Give the data again exactly as written, without any of its pictures.

***** EXERCISE MATERIAL *****

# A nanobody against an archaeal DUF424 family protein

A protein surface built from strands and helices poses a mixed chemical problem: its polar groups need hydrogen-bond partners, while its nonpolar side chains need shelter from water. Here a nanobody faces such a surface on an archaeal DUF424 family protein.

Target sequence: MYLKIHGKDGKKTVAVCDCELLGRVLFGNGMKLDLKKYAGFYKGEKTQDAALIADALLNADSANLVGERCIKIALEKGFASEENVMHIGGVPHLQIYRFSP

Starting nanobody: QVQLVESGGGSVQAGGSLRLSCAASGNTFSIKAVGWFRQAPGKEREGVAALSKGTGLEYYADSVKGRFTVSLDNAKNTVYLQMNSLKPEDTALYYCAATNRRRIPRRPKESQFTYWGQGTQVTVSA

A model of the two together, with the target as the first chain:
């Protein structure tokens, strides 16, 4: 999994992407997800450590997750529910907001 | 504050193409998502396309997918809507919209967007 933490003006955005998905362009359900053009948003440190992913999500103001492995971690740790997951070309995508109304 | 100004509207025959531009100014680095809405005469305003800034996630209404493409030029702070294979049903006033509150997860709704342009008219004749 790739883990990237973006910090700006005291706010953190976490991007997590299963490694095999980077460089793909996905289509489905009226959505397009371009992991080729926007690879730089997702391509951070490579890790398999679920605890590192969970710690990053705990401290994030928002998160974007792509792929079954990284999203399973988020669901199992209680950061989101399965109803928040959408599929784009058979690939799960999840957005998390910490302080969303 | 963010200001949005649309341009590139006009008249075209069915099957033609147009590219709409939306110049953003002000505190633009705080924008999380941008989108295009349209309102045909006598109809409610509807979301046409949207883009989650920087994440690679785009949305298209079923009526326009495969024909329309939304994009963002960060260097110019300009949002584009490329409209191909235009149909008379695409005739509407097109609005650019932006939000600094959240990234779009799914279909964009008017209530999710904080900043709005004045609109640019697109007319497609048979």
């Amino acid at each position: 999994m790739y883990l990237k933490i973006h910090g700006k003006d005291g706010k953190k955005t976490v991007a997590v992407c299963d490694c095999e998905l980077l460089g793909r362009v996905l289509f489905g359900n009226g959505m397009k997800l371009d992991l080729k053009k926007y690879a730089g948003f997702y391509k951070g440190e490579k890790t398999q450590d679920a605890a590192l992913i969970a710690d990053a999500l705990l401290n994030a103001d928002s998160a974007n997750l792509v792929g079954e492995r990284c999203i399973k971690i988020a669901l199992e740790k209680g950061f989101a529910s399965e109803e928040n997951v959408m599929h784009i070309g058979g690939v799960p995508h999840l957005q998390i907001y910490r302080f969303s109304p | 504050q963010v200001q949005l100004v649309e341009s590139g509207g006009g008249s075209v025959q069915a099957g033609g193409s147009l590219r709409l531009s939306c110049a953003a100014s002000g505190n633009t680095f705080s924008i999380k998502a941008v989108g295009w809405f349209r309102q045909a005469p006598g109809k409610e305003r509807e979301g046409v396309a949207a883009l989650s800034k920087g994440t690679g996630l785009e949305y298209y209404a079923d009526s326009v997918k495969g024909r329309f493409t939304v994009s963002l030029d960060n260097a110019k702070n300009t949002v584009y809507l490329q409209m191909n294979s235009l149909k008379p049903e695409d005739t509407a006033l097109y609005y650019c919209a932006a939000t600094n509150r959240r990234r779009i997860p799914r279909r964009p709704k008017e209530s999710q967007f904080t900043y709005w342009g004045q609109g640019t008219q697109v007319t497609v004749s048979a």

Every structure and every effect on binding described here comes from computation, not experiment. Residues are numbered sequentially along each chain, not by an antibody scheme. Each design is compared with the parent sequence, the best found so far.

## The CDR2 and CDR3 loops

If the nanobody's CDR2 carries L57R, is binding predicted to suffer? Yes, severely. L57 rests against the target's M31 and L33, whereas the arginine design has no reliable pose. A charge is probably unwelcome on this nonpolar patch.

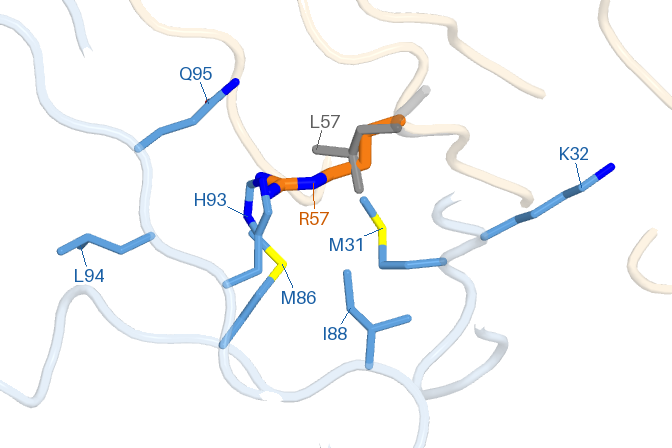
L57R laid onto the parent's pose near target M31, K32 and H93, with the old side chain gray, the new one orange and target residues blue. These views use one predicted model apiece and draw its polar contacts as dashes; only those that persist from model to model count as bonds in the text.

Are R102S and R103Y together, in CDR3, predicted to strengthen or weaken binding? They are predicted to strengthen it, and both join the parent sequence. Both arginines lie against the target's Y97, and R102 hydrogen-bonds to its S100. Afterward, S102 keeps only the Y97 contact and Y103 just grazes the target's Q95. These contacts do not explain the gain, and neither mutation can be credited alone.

*****

• PROBLEM SOLUTION:
# A nanobody against an archaeal DUF424 family protein

A protein surface built from strands and helices poses a mixed chemical problem: its polar groups need hydrogen-bond partners, while its nonpolar side chains need shelter from water. Here a nanobody faces such a surface on an archaeal DUF424 family protein.

Target sequence: MYLKIHGKDGKKTVAVCDCELLGRVLFGNGMKLDLKKYAGFYKGEKTQDAALIADALLNADSANLVGERCIKIALEKGFASEENVMHIGGVPHLQIYRFSP

Starting nanobody: QVQLVESGGGSVQAGGSLRLSCAASGNTFSIKAVGWFRQAPGKEREGVAALSKGTGLEYYADSVKGRFTVSLDNAKNTVYLQMNSLKPEDTALYYCAATNRRRIPRRPKESQFTYWGQGTQVTVSA

A model of the two together, with the target as the first chain:
């Protein structure tokens, strides 16, 4: 999994992407997800450590997750529910907001 | 504050193409998502396309997918809507919209967007 933490003006955005998905362009359900053009948003440190992913999500103001492995971690740790997951070309995508109304 | 100004509207025959531009100014680095809405005469305003800034996630209404493409030029702070294979049903006033509150997860709704342009008219004749 790739883990990237973006910090700006005291706010953190976490991007997590299963490694095999980077460089793909996905289509489905009226959505397009371009992991080729926007690879730089997702391509951070490579890790398999679920605890590192969970710690990053705990401290994030928002998160974007792509792929079954990284999203399973988020669901199992209680950061989101399965109803928040959408599929784009058979690939799960999840957005998390910490302080969303 | 963010200001949005649309341009590139006009008249075209069915099957033609147009590219709409939306110049953003002000505190633009705080924008999380941008989108295009349209309102045909006598109809409610509807979301046409949207883009989650920087994440690679785009949305298209079923009526326009495969024909329309939304994009963002960060260097110019300009949002584009490329409209191909235009149909008379695409005739509407097109609005650019932006939000600094959240990234779009799914279909964009008017209530999710904080900043709005004045609109640019697109007319497609048979």
């Amino acid at each position: 999994m790739y883990l990237k933490i973006h910090g700006k003006d005291g706010k953190k955005t976490v991007a997590v992407c299963d490694c095999e998905l980077l460089g793909r362009v996905l289509f489905g359900n009226g959505m397009k997800l371009d992991l080729k053009k926007y690879a730089g948003f997702y391509k951070g440190e490579k890790t398999q450590d679920a605890a590192l992913i969970a710690d990053a999500l705990l401290n994030a103001d928002s998160a974007n997750l792509v792929g079954e492995r990284c999203i399973k971690i988020a669901l199992e740790k209680g950061f989101a529910s399965e109803e928040n997951v959408m599929h784009i070309g058979g690939v799960p995508h999840l957005q998390i907001y910490r302080f969303s109304p | 504050q963010v200001q949005l100004v649309e341009s590139g509207g006009g008249s075209v025959q069915a099957g033609g193409s147009l590219r709409l531009s939306c110049a953003a100014s002000g505190n633009t680095f705080s924008i999380k998502a941008v989108g295009w809405f349209r309102q045909a005469p006598g109809k409610e305003r509807e979301g046409v396309a949207a883009l989650s800034k920087g994440t690679g996630l785009e949305y298209y209404a079923d009526s326009v997918k495969g024909r329309f493409t939304v994009s963002l030029d960060n260097a110019k702070n300009t949002v584009y809507l490329q409209m191909n294979s235009l149909k008379p049903e695409d005739t509407a006033l097109y609005y650019c919209a932006a939000t600094n509150r959240r990234r779009i997860p799914r279909r964009p709704k008017e209530s999710q967007f904080t900043y709005w342009g004045q609109g640019t008219q697109v007319t497609v004749s048979a």

Every structure and every effect on binding described here comes from computation, not experiment. Residues are numbered sequentially along each chain, not by an antibody scheme. Each design is compared with the parent sequence, the best found so far.

## The CDR2 and CDR3 loops

If the nanobody's CDR2 carries L57R, is binding predicted to suffer? Yes, severely. L57 rests against the target's M31 and L33, whereas the arginine design has no reliable pose. A charge is probably unwelcome on this nonpolar patch.

L57R laid onto the parent's pose near target M31, K32 and H93, with the old side chain gray, the new one orange and target residues blue. These views use one predicted model apiece and draw its polar contacts as dashes; only those that persist from model to model count as bonds in the text.

Are R102S and R103Y together, in CDR3, predicted to strengthen or weaken binding? They are predicted to strengthen it, and both join the parent sequence. Both arginines lie against the target's Y97, and R102 hydrogen-bonds to its S100. Afterward, S102 keeps only the Y97 contact and Y103 just grazes the target's Q95. These contacts do not explain the gain, and neither mutation can be credited alone.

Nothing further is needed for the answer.